Build out, take people with you  

The biggest problem, he said, is that in the current NHS financial environment projects like this are difficult to implement. He argued that instead of making big statements about AI, the government should focus on where it could address the big “volume” issues and use its buying power to secure solutions for the whole system.  

“Back in the days of the national programme for IT we used to talk about ‘ruthless standardisation’,” he said. “Perhaps we could do a bit of that now. Build AI tools into the NHS App and 111 services to detect and diagnose conditions, or read vital signs from a selfie and direct patients to the most appropriate service.  

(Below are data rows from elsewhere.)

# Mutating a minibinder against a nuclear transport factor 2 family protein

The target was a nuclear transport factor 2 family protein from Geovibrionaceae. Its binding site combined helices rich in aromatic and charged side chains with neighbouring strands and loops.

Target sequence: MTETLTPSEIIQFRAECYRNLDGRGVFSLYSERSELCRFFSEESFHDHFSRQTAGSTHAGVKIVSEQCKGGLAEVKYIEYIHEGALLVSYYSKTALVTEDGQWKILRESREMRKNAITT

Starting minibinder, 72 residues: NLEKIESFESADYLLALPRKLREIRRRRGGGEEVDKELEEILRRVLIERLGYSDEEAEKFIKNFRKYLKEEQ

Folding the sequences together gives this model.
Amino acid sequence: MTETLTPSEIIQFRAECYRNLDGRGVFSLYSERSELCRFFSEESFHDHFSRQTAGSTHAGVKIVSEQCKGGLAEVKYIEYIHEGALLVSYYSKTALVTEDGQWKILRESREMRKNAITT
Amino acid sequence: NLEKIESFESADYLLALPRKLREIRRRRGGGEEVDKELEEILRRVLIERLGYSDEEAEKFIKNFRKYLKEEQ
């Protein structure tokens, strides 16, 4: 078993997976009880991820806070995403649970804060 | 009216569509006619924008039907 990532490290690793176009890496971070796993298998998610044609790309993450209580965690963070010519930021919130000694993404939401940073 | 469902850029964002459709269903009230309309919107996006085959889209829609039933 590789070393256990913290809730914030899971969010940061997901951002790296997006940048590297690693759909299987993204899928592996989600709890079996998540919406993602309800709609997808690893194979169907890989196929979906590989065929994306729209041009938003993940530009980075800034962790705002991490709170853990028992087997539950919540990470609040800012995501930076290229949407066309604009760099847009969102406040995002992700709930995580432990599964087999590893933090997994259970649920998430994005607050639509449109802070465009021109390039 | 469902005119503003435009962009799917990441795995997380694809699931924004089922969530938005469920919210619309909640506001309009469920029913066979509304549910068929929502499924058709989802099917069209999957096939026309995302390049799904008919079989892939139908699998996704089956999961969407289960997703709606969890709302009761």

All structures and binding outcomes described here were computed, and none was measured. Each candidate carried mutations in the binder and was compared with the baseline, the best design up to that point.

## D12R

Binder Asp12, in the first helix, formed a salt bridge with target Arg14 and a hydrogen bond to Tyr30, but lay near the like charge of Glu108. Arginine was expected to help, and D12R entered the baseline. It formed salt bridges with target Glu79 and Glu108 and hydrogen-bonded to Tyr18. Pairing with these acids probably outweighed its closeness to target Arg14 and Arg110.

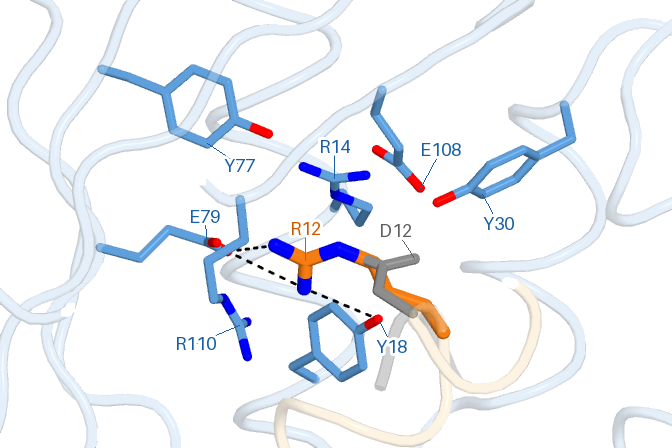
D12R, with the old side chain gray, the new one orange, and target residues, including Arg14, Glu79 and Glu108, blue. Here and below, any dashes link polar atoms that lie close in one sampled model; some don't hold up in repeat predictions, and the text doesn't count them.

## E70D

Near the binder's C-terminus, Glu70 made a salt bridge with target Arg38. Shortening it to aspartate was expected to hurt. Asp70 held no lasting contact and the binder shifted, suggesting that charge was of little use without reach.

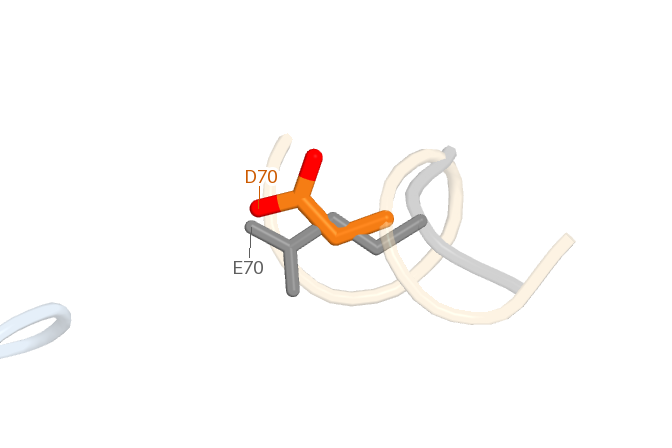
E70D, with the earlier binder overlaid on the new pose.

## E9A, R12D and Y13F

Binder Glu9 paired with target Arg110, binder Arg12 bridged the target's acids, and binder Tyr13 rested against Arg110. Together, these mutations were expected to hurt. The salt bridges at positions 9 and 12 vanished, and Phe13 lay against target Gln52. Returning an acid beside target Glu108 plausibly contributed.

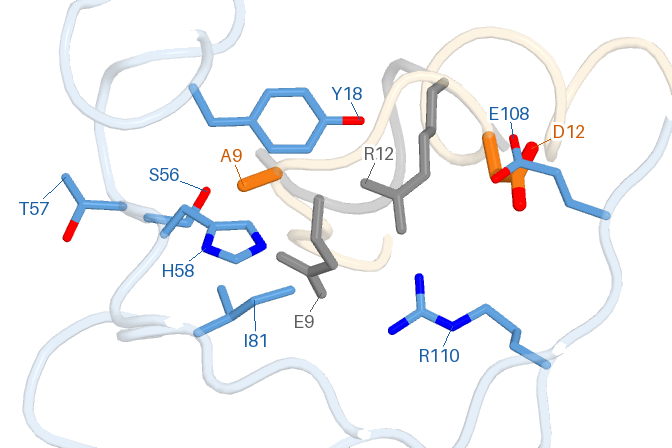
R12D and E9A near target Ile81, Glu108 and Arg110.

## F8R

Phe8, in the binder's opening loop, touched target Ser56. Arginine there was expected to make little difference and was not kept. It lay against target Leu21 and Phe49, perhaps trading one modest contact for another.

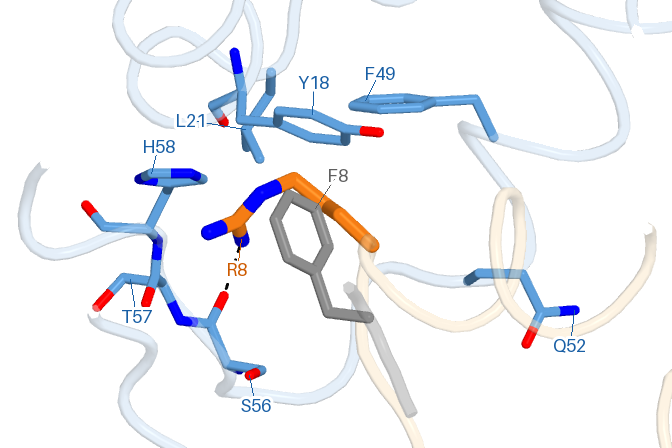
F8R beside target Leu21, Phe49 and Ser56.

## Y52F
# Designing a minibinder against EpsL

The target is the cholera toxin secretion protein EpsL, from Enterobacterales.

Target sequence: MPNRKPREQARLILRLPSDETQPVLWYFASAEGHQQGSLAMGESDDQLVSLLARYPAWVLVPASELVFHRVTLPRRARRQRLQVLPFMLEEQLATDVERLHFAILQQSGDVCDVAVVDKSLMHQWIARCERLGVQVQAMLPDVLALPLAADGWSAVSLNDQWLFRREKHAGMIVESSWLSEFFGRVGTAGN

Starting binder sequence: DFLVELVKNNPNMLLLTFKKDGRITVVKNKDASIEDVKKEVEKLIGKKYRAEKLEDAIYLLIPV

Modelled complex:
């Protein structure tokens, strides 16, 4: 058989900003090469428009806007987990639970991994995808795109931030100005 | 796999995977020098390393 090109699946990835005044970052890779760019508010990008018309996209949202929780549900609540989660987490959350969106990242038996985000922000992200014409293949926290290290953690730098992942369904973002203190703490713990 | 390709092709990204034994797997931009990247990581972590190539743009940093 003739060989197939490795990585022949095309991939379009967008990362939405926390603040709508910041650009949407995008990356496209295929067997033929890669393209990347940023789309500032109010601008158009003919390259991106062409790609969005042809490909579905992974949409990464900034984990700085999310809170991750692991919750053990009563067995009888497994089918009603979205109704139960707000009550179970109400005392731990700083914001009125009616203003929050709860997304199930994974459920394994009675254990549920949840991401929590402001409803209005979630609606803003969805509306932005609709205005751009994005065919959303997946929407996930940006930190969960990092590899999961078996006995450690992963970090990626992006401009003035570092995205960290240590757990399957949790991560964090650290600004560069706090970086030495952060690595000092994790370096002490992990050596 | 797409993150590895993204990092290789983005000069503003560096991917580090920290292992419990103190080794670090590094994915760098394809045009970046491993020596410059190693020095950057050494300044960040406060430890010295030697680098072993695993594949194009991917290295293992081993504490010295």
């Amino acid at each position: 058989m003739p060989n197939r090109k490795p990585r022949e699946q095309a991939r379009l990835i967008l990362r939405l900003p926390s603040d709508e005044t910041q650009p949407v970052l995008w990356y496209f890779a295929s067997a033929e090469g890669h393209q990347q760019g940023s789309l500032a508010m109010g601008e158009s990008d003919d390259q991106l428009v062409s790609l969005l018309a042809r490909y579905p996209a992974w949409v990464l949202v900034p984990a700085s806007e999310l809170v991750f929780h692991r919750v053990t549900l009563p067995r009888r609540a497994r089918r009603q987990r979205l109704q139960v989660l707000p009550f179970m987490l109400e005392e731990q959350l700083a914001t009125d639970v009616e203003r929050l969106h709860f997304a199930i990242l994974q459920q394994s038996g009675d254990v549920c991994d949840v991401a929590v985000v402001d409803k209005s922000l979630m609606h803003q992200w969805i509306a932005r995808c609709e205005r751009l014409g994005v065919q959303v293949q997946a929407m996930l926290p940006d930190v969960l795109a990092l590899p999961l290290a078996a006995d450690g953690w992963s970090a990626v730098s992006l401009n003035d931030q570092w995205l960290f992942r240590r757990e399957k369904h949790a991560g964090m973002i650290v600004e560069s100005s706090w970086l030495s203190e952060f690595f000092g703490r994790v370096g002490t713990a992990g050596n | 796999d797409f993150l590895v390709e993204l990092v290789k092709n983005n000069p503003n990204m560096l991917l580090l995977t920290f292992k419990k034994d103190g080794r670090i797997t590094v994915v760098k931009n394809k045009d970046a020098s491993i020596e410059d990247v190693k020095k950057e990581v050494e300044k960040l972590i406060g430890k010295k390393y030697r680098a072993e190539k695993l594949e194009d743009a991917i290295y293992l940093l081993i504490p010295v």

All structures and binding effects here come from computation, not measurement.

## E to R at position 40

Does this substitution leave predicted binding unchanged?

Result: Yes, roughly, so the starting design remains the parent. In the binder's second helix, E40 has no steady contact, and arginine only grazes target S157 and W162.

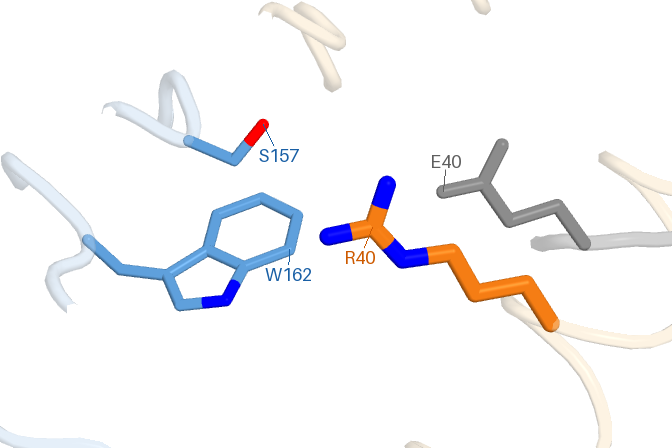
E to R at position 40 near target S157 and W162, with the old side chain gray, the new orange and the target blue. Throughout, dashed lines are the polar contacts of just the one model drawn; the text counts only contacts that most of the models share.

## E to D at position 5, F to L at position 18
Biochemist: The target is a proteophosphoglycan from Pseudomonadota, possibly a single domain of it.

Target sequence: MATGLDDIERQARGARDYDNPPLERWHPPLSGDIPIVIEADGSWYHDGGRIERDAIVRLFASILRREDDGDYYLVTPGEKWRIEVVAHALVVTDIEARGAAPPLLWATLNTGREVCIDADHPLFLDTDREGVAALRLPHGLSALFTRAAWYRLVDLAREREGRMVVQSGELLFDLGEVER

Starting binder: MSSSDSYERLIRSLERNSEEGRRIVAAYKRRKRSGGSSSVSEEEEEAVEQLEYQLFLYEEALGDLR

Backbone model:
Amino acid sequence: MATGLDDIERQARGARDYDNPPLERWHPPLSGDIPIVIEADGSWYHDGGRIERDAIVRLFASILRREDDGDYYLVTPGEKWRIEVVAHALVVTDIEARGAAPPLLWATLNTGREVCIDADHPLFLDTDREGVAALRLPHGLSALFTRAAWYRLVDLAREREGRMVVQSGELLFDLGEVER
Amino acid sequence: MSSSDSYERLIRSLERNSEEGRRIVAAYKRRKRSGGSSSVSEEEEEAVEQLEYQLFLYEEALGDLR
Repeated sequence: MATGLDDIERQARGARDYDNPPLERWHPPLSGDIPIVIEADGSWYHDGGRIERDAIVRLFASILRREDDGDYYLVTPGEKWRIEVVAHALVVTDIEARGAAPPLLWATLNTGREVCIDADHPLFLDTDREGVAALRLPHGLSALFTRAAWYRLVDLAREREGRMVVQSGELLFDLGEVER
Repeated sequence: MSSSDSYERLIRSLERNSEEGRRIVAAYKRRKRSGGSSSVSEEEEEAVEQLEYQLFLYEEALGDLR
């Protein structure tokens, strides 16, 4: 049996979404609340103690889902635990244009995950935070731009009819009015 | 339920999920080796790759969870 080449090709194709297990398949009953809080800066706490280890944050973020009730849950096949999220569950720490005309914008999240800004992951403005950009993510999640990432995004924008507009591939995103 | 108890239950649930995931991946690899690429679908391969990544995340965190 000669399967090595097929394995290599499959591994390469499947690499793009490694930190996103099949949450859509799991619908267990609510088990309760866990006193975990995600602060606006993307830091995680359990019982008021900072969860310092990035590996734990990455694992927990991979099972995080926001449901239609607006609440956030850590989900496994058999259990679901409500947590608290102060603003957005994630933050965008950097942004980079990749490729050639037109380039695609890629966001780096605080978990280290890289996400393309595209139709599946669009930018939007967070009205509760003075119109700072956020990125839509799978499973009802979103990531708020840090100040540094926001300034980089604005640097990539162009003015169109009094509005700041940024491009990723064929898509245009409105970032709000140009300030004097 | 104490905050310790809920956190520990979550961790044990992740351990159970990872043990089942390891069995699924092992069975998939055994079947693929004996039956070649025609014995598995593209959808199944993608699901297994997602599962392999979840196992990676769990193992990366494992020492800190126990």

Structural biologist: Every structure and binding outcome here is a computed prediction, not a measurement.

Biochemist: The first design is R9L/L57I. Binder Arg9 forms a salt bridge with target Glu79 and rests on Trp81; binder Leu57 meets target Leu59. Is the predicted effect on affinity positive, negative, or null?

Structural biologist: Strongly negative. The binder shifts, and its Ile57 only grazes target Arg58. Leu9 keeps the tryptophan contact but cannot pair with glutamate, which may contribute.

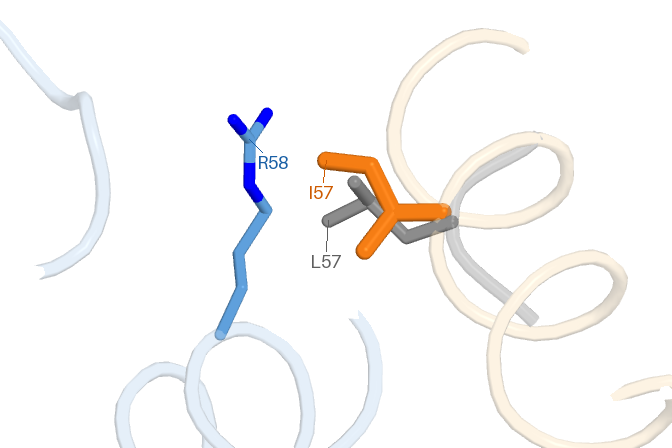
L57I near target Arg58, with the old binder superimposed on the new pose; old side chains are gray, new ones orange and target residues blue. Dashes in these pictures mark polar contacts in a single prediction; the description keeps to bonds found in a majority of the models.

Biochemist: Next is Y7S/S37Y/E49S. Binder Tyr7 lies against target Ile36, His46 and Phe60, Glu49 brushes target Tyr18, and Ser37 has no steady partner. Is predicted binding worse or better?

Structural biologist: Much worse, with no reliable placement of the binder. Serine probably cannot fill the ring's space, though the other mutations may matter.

“The technology is available; we need to make it meaningful, useful and used at scale.” Meanwhile, Rizwan Malik argued there were some good things to have come out of the faltering start that has been made on AI so far.  

“The upside is that we have experience of decision support tools,” he said. “So, perhaps we can start talking about the best way to use them. Instead of sending everybody for an MRI or CT scan we can start talking about which patients really need them. Or which patients need to go first.  

“We could make incremental improvements. For the millions invested so far, we cannot say we are at the forefront of AI in healthcare in the UK, or that we are supporting UK plc. But we do have a workforce ready to have meaningful conversations going forward.”